In their book on academic cultures, Bergquist and Pawlak identify the ‘tangible’ culture and the ‘virtual’ culture as two cultural types that may be in tension with each other. IEPs have developed around a tangible culture that emphasizes location, student life, interaction with local people, institutional facilities – the whole student experience. Additionally, as a result of visa regulations, they have built curricula and weekly schedules that prioritize compliance over the needs of students (example: there is no strictly educational reason why students should spend 18 hours in class in order to learn a language). This model has been valuable to the many thousands of students who have attended IEPs. But how much of this on-ground value can an IEP retain when it puts its programs online? And with many providers in the online market, most of which are specialized, agile, not tied to an on-ground model, and highly entrepreneurial, how feasible is it for established IEPs to make significant inroads into this market?

My prediction is that most intensive English programs will not play a significant role in the online ESL market, nor will they want to break from the on-ground model they have spent years nurturing. To survive, they will need to continue adapting to the needs of current students who want to travel for an education. Right now this means offering short, specialized programs, and pathways into universities. While the demand for intensive English programs is currently in a slump and may never bounce back to the numbers of recent years, the tangible academic culture is not going away, and there will always be value in traveling for a global, intercultural, and language education. IEPs need to continue working to demonstrate that value to tomorrow’s students.

Reference
Bergquist, W.H. & Pawlak, K., Engaging the Six Cultures of the Academy, Jossey-Bass 2008.

Hourly teaching rates in IEPs – reflection

In my last post, I questioned the hourly rates for ESL teachers in intensive English programs. I looked at the rates themselves, which can be very low, and the practice of counting class-hours as the basis for the hourly rate, which neglects the time that teachers put in on preparation, grading, and other duties.
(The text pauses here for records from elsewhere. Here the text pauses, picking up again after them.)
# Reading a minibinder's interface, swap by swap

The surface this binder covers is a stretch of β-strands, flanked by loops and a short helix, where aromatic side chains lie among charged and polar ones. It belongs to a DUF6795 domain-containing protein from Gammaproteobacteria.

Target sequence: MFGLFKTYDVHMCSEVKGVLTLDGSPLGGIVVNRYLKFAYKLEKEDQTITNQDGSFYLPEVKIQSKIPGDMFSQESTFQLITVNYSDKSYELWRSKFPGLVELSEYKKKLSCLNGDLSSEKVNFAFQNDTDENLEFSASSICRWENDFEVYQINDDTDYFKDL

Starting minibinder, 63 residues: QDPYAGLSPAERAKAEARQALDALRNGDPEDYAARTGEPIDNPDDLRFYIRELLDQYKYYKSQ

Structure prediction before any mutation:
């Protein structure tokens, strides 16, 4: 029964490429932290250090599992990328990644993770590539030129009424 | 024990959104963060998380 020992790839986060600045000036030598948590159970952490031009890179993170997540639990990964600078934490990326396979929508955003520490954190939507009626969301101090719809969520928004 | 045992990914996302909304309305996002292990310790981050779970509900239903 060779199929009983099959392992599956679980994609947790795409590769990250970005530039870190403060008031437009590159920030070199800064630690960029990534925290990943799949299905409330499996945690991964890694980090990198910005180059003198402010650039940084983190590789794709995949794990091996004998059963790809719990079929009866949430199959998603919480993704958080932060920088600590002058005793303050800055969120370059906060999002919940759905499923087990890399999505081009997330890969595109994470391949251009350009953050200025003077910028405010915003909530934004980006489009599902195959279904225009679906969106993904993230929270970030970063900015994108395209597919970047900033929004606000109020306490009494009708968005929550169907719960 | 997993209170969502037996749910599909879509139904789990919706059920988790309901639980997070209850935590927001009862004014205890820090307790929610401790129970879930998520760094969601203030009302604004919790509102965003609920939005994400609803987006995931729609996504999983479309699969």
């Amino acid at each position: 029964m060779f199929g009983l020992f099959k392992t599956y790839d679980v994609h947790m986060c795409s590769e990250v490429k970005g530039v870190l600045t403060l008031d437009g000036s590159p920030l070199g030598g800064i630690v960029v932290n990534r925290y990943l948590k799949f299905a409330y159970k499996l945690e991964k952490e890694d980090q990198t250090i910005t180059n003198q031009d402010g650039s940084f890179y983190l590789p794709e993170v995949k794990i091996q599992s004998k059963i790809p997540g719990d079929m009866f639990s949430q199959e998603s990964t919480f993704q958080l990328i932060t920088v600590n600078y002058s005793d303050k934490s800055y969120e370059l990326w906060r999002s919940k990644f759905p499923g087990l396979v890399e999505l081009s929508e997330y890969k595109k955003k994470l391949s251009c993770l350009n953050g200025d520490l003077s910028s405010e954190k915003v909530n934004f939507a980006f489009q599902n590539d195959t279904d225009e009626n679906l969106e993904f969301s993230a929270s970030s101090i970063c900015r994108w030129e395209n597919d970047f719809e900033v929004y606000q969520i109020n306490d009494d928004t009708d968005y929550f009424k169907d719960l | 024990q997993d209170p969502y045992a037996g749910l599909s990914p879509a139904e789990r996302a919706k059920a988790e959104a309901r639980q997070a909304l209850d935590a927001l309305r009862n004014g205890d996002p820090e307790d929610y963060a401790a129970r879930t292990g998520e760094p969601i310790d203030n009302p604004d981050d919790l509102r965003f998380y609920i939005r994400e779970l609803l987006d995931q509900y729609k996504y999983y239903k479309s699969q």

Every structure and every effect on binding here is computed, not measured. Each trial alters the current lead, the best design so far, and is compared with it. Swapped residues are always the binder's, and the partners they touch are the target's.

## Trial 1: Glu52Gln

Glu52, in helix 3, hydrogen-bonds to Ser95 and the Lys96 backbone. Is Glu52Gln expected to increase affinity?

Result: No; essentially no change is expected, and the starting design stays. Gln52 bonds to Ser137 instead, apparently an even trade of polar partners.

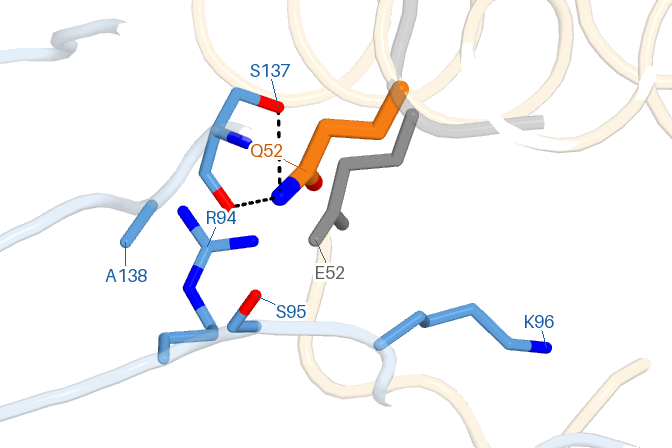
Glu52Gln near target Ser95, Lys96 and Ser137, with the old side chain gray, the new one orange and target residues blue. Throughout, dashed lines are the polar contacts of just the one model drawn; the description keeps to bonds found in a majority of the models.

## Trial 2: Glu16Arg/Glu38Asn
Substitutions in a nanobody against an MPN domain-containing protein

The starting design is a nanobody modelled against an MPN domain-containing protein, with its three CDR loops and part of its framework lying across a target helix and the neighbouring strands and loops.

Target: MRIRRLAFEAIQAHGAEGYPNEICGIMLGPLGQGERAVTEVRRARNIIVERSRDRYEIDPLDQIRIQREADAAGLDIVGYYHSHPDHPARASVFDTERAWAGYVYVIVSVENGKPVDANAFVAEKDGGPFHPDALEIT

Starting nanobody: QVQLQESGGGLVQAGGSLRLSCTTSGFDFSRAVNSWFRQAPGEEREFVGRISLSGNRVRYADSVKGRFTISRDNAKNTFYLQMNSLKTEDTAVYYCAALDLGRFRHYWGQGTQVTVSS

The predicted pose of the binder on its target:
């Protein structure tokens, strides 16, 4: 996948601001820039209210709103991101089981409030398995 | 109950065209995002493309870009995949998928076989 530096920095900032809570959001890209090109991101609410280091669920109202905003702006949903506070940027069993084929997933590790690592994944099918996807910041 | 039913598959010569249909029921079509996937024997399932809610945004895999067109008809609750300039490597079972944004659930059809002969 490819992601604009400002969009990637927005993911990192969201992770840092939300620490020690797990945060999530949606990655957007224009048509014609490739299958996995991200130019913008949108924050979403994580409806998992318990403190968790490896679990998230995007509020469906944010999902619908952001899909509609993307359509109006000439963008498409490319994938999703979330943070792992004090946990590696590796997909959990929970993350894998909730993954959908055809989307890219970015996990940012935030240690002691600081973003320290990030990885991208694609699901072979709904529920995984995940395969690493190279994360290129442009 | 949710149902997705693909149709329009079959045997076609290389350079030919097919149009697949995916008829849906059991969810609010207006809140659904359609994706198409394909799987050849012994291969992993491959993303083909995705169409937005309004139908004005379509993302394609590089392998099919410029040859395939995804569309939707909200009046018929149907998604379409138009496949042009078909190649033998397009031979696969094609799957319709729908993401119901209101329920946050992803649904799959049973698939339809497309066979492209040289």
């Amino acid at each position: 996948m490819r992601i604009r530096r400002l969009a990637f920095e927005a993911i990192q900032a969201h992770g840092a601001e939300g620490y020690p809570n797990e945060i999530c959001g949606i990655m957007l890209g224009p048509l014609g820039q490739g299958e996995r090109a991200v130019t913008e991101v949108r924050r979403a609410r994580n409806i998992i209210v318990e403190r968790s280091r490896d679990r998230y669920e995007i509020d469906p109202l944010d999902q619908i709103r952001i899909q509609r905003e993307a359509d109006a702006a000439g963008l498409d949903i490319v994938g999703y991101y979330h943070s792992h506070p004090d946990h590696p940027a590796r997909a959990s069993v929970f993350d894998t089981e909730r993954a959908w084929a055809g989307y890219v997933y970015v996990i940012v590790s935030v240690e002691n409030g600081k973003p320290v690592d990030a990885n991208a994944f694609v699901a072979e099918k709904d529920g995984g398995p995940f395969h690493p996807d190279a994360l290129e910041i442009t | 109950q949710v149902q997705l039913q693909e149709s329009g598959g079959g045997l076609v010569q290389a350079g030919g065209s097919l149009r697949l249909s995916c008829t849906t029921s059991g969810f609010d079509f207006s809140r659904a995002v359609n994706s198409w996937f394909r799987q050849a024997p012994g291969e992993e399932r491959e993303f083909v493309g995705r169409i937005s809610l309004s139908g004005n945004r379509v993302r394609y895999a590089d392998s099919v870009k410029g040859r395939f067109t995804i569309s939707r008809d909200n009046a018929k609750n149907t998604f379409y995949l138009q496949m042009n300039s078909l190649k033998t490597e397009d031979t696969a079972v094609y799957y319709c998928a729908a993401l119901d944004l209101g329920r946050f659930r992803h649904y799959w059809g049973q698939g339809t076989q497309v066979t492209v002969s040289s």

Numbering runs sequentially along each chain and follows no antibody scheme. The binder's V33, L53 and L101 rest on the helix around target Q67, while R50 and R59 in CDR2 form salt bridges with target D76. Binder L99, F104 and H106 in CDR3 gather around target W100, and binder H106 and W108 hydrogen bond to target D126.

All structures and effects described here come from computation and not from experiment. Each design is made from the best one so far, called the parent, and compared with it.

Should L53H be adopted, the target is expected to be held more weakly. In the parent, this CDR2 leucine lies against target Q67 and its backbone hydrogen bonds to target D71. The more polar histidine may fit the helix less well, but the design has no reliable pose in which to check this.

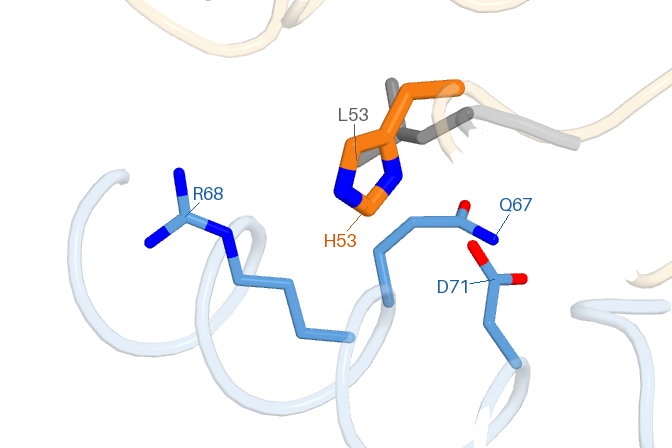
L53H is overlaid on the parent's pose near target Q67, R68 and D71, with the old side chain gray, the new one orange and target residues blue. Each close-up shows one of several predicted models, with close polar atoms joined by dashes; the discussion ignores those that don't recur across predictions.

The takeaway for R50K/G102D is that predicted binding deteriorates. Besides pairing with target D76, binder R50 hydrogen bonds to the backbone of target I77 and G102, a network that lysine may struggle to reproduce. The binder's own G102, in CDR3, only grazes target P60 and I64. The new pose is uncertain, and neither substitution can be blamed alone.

There is no simple solution to this, since institutions and programs vary in their expectations of teachers for out-of-class work, and teachers themselves spend very different amounts of time preparing and following up on their lessons. Early-career ESL teachers may burn themselves out with over-preparation (as I almost did), or impose time constraints on themselves (knowing that their salary doesn’t justify an enormous amount of preparation) – which can lead to greater spontaneity in the classroom and can therefore  be a useful discipline to learn. Offering an hourly rate that teachers must work within may be the fairest and most workable way to manage all this variation.

Keep in mind, too, that proprietary English language schools are often the first stepping stone into a teaching career for newly-minted ESL teachers, who may have completed only a one-month certificate in addition to their bachelor’s degree. This is a low bar for entry into a teaching job, yet student satisfaction surveys indicate that such teachers can perform well, and the school can be seen as a kind of apprenticeship and nurturer of teaching talent. One teacher I employed did great work before deciding to complete his master’s degree and going on to become a business English professor at a prestigious English language program in Tokyo.

In the end, schools employing hourly-paid teachers should do their best for their teachers, providing resources and programs to develop the skills of their teachers, who may well leave for greener pastures when the time comes.  Additionally, hourly-paid teachers should inform themselves about the ESL job market, understand what they are likely to be able to achieve career-wise, decide whether to earn further qualifications, and make good decisions for themselves.